22年には同じく既婚選手の堀川(旧姓津金)恵が世界選手権を制覇。大きなビハインドを背負ってパリ五輪代表争いに加わったが、着実に結果を残して差を詰め、昨年12月のグランドスラム東京大会決勝で直接対決に勝って3大会連続の代表に内定。日本柔道界ではまだまだ少ない既婚女性同士による代表争いを制し、新しい時代の到来を示した。
田代で届かなかった五輪のメダル。「高市で金」を目指して挑んだパリ五輪もメダルに届かなかった。しかし、高市が見せ続けてきた努力と背中は、色あせることはない。
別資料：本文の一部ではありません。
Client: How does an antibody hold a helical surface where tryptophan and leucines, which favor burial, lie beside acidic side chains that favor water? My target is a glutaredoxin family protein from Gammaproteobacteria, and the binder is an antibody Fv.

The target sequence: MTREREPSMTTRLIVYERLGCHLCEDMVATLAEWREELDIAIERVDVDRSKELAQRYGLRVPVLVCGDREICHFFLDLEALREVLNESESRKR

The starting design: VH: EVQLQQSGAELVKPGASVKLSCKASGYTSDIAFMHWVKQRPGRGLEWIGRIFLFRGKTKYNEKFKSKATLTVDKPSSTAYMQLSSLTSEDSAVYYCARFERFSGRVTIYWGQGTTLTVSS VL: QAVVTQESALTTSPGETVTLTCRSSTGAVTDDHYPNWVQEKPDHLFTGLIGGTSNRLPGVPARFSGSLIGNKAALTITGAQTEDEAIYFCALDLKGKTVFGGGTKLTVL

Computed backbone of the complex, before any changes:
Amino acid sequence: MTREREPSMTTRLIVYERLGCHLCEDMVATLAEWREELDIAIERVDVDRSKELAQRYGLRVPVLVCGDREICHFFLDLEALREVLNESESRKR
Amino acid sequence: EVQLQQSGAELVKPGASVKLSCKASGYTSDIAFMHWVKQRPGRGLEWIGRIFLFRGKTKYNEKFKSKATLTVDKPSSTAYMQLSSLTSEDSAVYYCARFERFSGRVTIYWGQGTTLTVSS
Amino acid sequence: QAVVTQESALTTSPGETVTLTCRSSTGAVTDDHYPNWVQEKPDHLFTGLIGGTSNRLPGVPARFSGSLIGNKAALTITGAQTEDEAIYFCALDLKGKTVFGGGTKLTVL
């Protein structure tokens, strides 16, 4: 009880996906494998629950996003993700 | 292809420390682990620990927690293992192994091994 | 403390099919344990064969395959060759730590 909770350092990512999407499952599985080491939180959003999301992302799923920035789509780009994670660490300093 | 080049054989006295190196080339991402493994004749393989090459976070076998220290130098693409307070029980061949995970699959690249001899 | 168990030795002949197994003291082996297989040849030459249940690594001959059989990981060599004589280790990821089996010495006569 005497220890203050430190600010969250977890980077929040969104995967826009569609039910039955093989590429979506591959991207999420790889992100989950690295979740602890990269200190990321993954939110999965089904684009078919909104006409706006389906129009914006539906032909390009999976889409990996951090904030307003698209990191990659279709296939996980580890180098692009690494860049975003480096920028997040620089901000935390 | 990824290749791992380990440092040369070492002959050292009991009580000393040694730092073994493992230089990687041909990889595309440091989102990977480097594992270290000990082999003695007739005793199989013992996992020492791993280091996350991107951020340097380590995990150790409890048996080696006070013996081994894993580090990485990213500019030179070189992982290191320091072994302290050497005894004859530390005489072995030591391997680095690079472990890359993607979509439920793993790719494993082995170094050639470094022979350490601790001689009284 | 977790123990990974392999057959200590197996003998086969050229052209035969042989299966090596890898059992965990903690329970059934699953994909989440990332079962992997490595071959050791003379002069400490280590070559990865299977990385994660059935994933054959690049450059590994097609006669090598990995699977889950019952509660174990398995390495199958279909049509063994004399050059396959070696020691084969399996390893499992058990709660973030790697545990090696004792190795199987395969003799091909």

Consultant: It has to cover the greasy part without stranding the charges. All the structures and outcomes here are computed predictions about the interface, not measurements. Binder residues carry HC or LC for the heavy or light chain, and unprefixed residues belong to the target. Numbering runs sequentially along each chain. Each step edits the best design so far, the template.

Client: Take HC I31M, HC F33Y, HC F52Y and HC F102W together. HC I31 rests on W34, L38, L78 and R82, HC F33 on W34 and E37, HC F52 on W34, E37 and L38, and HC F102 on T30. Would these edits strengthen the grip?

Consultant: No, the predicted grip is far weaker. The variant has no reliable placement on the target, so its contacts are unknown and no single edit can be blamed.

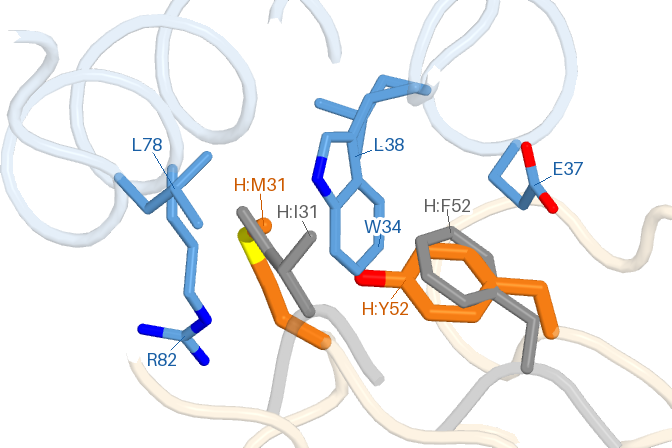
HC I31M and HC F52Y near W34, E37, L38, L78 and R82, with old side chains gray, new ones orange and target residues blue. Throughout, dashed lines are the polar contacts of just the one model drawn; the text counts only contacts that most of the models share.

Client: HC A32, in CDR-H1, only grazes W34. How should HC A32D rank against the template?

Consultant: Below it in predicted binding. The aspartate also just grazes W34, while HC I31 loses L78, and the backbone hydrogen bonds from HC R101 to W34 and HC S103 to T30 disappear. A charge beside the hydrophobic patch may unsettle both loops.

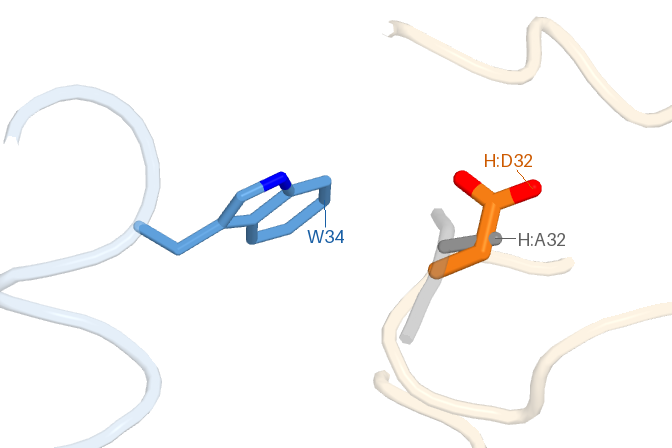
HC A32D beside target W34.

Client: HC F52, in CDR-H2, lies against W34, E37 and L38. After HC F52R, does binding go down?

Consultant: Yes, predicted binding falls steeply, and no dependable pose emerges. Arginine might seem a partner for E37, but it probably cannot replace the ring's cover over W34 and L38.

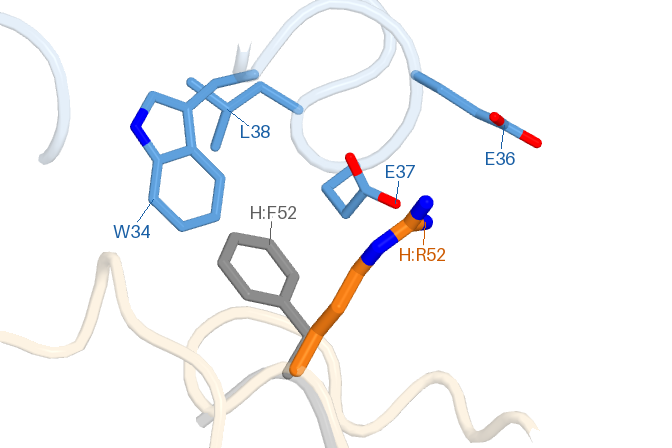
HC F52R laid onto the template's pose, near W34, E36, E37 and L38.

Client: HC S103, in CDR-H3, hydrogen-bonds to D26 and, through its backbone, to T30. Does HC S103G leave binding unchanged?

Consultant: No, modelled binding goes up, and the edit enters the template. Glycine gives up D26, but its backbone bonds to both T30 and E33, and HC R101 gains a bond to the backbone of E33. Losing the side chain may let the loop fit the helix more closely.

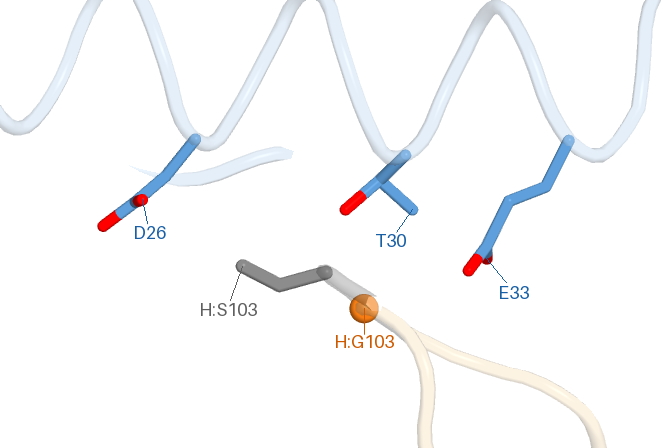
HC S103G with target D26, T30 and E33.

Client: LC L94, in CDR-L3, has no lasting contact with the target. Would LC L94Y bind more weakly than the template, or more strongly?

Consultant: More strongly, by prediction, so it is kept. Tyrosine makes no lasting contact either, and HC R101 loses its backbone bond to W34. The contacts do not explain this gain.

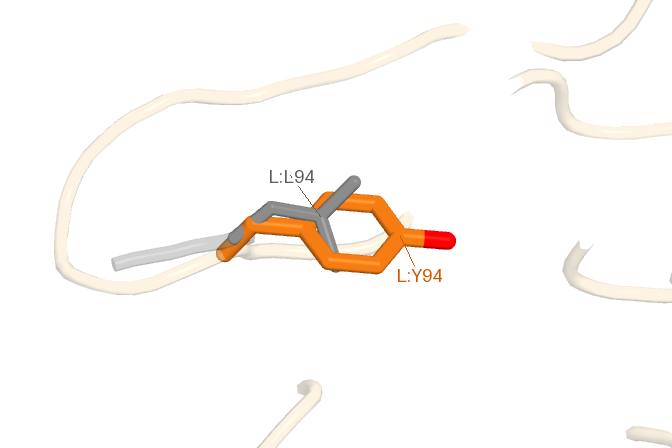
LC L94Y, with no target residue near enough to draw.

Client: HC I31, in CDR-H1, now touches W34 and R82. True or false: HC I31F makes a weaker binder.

◇高市未来(たかいち・みく)1994年(平6)4月7日生まれ、東京都出身の30歳。淑徳高を経て13年4月からコマツ所属。旧姓・田代。小2で警察官の父の影響を受けて高雄警察署で柔道を開始。その後、相武館吉田道場にも通い、小6で全国小学生学年別大会で優勝。高1だった10年の世界ジュニア選手権で優勝。初出場だった14年世界選手権は3位、翌15年も3位。16年リオデジャネイロ、21年東京五輪ではいずれもメダルに届かなかった。22年11月に男子66キロ級で強化選手だった高市賢悟さん(現台湾コーチ)と結婚。